The answer should be each line from the entries below that has the word "side" in it.

Items listed in a dataset:
= = = = =

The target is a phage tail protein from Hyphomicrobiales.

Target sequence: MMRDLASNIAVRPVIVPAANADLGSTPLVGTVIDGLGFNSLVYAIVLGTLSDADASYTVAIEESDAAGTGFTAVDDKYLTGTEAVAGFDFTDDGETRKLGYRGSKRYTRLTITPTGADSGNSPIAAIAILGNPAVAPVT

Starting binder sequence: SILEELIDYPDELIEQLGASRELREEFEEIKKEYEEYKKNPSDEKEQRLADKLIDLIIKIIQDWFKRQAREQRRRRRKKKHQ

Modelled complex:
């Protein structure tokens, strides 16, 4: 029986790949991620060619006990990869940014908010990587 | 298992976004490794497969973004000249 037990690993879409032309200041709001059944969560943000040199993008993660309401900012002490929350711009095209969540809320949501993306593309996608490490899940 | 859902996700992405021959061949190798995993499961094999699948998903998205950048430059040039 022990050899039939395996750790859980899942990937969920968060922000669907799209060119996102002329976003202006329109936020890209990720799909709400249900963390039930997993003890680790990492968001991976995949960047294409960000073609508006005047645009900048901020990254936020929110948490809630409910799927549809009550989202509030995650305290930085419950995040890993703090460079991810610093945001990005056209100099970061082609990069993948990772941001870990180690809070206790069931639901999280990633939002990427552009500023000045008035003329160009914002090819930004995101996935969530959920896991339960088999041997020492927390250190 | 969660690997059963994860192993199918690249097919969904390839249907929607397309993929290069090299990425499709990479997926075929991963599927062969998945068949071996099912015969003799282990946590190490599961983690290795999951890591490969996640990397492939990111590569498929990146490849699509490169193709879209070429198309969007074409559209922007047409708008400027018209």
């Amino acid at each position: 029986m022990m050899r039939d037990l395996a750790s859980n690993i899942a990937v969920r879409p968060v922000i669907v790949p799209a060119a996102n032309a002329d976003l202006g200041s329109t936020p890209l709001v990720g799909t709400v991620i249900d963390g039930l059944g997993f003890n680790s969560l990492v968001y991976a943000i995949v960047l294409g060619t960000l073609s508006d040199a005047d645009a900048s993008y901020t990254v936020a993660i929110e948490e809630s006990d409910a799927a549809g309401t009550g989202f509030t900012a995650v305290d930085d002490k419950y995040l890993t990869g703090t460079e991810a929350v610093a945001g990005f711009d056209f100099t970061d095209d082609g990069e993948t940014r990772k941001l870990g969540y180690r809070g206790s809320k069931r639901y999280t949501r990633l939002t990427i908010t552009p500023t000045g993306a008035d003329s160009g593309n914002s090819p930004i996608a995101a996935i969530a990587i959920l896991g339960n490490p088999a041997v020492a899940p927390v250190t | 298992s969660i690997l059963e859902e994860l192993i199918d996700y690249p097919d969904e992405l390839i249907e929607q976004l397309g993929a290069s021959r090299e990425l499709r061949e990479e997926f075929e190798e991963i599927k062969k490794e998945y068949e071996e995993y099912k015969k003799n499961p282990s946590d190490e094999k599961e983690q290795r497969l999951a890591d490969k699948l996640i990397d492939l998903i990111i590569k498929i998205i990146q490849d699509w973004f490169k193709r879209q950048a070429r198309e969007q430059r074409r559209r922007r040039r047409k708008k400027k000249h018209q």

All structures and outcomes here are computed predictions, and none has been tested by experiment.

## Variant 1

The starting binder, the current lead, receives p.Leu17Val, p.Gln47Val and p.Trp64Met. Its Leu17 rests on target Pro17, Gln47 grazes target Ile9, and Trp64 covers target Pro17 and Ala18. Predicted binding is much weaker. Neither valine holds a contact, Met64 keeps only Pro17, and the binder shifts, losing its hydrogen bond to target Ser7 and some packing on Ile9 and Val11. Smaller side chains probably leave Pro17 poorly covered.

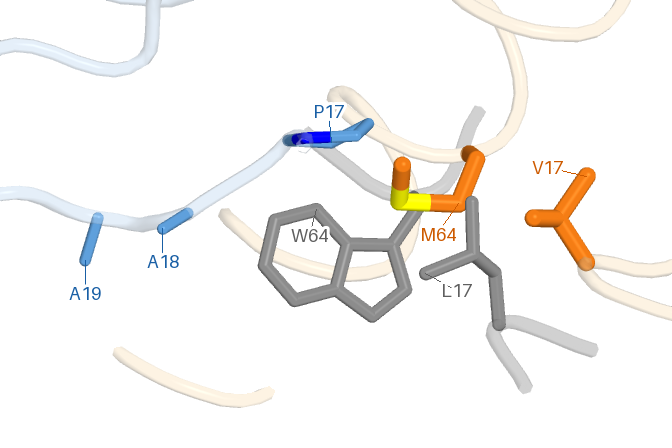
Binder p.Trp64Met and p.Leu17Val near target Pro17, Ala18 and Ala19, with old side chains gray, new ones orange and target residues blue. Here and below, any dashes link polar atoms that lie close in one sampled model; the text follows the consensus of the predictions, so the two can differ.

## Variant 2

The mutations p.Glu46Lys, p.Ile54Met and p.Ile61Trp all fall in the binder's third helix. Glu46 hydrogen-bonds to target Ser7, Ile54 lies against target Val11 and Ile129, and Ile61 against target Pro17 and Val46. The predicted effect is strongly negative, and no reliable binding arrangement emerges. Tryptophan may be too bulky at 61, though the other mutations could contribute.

= = = = =

▶ [Solution to this problem]
The starting binder, the current lead, receives p.Leu17Val, p.Gln47Val and p.Trp64Met. Its Leu17 rests on target Pro17, Gln47 grazes target Ile9, and Trp64 covers target Pro17 and Ala18. Predicted binding is much weaker. Neither valine holds a contact, Met64 keeps only Pro17, and the binder shifts, losing its hydrogen bond to target Ser7 and some packing on Ile9 and Val11. Smaller side chains probably leave Pro17 poorly covered.
Binder p.Trp64Met and p.Leu17Val near target Pro17, Ala18 and Ala19, with old side chains gray, new ones orange and target residues blue. Here and below, any dashes link polar atoms that lie close in one sampled model; the text follows the consensus of the predictions, so the two can differ.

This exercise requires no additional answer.